When to use ProcessPoolExecutor

ThreadPoolExecutor works for PDF extraction because the Python GIL doesn’t block IO-bound work, and most PDF parsing involves disk reads followed by library calls that release the GIL.

ProcessPoolExecutor is better when the work is pure Python CPU computation with no IO — training a model, encoding embeddings. For PDF extraction, ProcessPoolExecutor adds process spawn overhead (~200ms per worker) without meaningful throughput gain, and complicates pickling (some extraction library objects are not pickleable).

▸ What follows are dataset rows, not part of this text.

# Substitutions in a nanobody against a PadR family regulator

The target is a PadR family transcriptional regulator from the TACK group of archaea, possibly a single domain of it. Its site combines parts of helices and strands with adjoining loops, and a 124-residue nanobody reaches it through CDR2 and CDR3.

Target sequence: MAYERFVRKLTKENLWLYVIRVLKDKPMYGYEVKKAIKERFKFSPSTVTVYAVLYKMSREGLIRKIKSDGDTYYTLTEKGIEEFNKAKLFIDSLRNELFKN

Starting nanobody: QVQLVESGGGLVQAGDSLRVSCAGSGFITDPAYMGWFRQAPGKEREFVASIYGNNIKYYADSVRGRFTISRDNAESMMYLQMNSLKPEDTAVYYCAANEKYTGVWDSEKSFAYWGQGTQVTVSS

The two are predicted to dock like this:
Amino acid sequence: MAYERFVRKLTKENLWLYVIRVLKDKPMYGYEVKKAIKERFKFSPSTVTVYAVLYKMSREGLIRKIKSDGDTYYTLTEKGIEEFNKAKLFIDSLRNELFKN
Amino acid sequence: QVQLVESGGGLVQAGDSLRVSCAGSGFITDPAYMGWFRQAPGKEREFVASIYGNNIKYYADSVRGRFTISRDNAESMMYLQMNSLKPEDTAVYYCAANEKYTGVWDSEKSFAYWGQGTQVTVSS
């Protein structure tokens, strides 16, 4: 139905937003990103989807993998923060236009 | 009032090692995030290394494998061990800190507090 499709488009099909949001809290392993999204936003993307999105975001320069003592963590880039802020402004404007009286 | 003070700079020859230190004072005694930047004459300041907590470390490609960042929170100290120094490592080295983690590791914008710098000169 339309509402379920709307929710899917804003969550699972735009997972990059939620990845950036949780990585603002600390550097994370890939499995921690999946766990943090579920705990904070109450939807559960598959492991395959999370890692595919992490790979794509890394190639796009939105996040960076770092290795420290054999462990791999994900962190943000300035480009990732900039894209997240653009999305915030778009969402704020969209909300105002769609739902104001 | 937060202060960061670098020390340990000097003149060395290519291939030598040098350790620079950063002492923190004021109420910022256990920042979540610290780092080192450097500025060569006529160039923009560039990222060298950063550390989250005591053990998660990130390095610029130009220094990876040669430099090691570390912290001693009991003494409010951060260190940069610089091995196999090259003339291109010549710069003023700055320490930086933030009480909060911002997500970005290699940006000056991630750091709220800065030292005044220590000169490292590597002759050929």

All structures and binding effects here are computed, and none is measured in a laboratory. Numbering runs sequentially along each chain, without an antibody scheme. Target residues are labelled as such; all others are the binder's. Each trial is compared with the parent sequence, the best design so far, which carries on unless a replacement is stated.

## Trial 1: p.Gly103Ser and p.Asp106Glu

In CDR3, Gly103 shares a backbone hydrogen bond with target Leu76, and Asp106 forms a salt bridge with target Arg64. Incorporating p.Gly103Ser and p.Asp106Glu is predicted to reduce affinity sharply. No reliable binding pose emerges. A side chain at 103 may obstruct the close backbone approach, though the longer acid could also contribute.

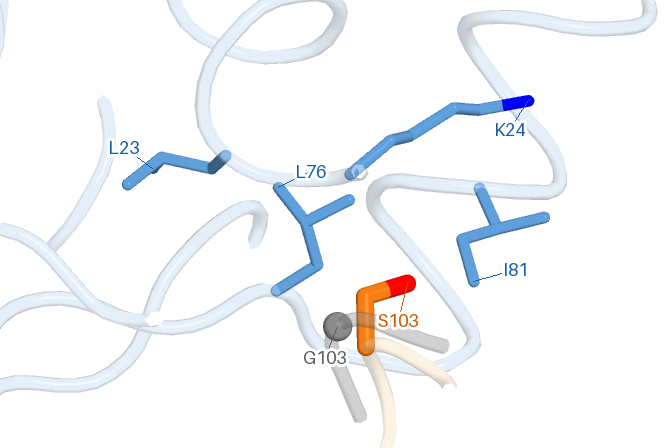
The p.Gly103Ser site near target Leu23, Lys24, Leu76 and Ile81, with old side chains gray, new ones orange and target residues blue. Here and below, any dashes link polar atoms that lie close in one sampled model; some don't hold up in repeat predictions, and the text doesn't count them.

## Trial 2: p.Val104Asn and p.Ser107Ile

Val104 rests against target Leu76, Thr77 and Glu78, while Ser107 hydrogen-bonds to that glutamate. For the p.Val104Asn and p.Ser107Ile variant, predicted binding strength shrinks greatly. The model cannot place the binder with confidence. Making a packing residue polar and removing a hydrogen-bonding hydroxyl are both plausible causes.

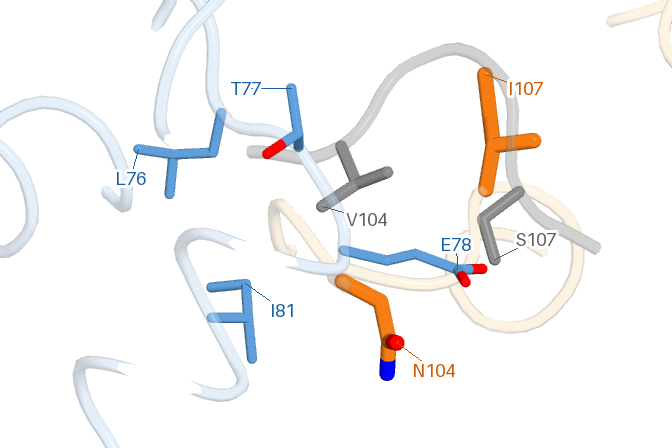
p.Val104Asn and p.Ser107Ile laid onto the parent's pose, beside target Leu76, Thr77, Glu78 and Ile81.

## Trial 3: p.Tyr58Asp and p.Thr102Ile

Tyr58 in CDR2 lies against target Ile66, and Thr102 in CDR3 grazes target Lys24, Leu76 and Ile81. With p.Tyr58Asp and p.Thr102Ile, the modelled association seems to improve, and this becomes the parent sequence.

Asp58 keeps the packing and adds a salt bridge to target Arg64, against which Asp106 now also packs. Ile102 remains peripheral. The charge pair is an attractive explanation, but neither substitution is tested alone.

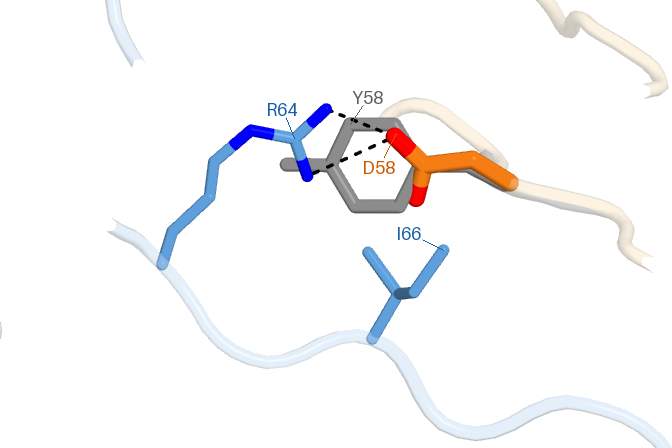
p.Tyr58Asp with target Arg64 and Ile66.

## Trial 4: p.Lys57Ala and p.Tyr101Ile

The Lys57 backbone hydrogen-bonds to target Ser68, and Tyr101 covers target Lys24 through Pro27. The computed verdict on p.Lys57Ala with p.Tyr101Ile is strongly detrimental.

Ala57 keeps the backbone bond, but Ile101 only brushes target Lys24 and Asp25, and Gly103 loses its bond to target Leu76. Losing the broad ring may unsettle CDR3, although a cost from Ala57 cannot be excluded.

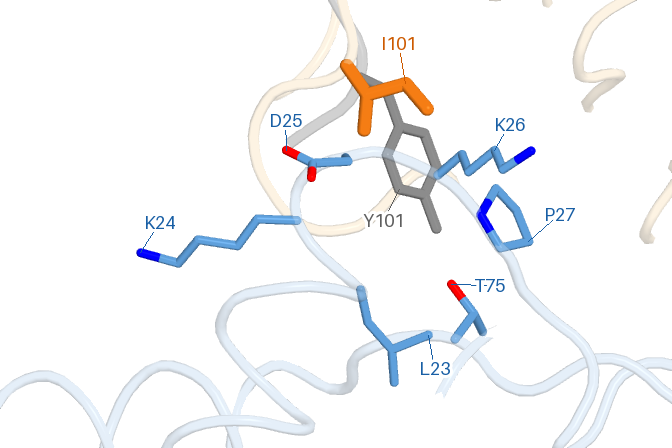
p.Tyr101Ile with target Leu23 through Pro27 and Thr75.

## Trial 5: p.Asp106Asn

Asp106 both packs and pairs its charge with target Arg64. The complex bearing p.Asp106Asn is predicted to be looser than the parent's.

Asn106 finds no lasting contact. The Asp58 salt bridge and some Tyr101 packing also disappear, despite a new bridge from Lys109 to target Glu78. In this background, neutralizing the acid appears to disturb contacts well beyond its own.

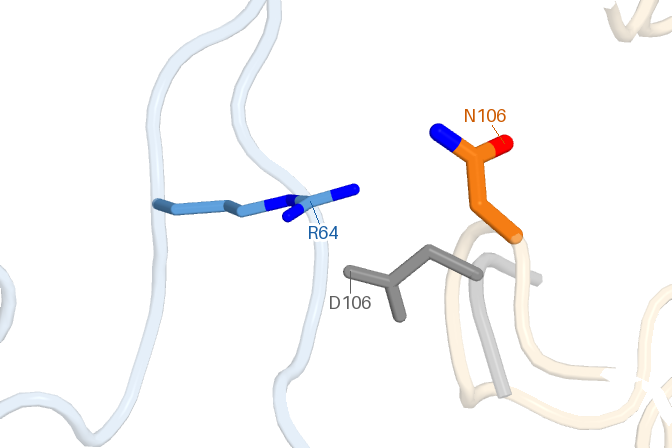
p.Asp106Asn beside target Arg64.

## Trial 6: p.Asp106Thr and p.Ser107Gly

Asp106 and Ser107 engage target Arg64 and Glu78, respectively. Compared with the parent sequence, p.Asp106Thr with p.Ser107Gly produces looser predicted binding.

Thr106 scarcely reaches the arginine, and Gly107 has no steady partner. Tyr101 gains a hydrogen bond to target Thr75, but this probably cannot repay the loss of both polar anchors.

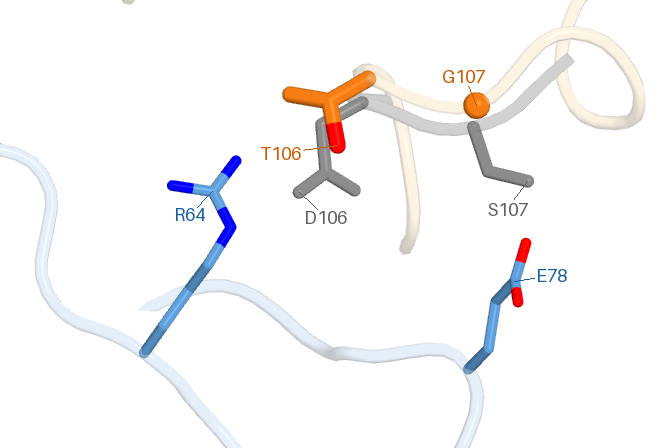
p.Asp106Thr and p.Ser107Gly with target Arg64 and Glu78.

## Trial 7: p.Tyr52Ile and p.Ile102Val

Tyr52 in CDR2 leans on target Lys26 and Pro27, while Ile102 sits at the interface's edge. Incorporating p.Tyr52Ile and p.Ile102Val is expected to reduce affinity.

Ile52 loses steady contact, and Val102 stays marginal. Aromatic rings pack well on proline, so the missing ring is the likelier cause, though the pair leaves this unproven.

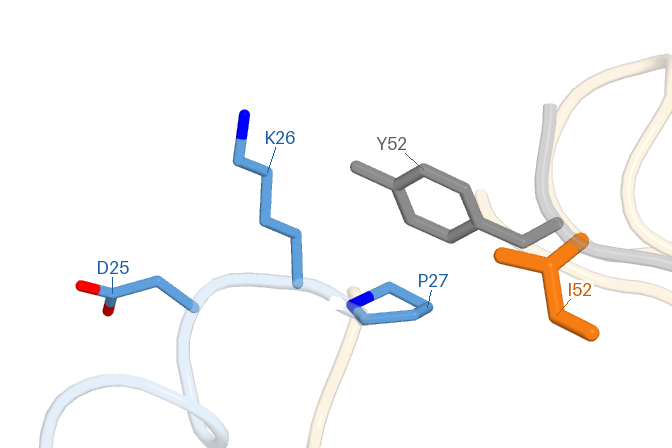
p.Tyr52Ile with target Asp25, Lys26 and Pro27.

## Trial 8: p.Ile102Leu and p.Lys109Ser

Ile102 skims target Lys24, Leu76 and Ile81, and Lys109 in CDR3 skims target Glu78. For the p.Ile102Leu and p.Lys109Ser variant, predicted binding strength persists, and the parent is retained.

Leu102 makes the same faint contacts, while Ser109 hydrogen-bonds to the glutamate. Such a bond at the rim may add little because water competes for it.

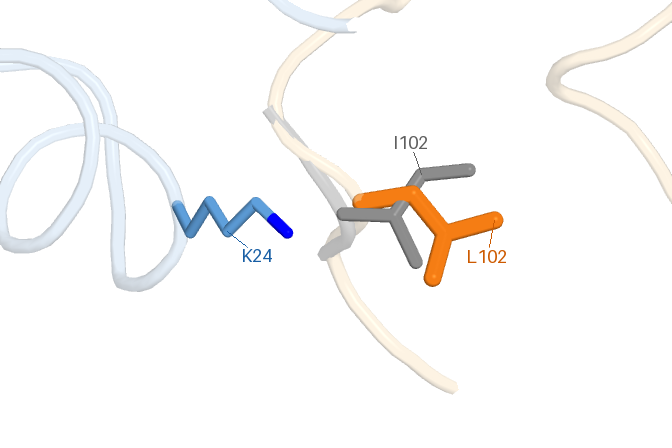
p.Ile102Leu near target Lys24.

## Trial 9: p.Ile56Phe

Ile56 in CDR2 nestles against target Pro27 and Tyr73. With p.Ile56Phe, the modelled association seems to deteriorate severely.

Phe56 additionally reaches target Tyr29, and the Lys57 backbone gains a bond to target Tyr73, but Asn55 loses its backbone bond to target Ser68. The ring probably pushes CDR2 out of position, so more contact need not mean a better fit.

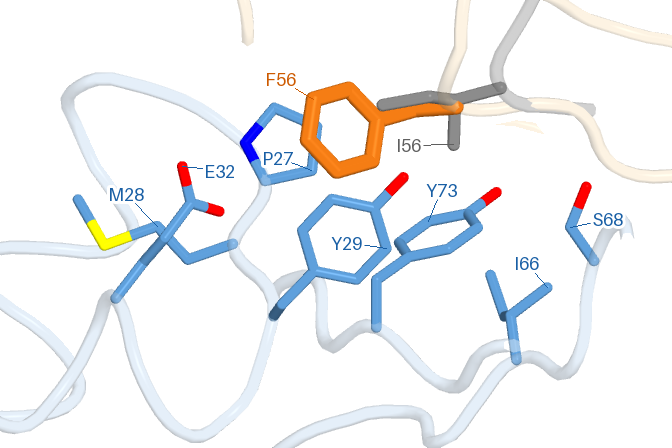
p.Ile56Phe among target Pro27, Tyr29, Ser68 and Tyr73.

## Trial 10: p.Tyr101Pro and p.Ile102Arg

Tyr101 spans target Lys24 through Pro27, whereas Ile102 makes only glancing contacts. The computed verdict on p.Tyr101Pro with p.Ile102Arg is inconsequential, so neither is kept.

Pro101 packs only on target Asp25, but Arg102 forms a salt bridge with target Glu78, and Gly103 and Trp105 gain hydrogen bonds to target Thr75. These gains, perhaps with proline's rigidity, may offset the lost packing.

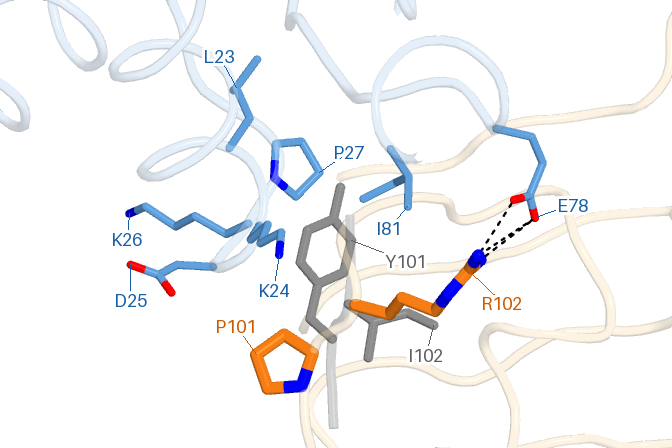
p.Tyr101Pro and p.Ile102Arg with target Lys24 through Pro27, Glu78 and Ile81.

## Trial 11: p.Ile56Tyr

One exception: if your pipeline includes heavy post-processing after extraction (large LLM calls, embedding generation, vector indexing), ProcessPoolExecutor for that stage can be worth it. Separate the extraction stage (ThreadPoolExecutor) from the processing stage (ProcessPoolExecutor) with a queue between them.


Production checklist

Before running a large batch in production:

  • Test on 10–20 files first — verify output format, check confidence distribution, confirm error handling works
  • Set max_workers conservatively — 4 workers is safe on any machine; tune up from there
  • Use JSONL output — append-friendly, resumable if the process is killed mid-batch
  • Log every file result — you want a complete audit trail of what succeeded, what failed, and at what confidence
  • Gate on confidence — decide upfront what confidence threshold triggers human review vs automated processing
  • Run in a screen or tmux session — batch jobs that take hours should not depend on your SSH connection staying open
  • Check disk space — output files can be large; a batch of 10,000 PDFs might produce 5–50GB of extracted text

For the confidence benchmarks on different document types and a comparison of extraction accuracy across tools, see the 200-PDF benchmark. If you are choosing an extractor for a batch pipeline and evaluating cost vs accuracy tradeoffs, the extractor comparison has the full breakdown including cost-per-page figures for API-based tools.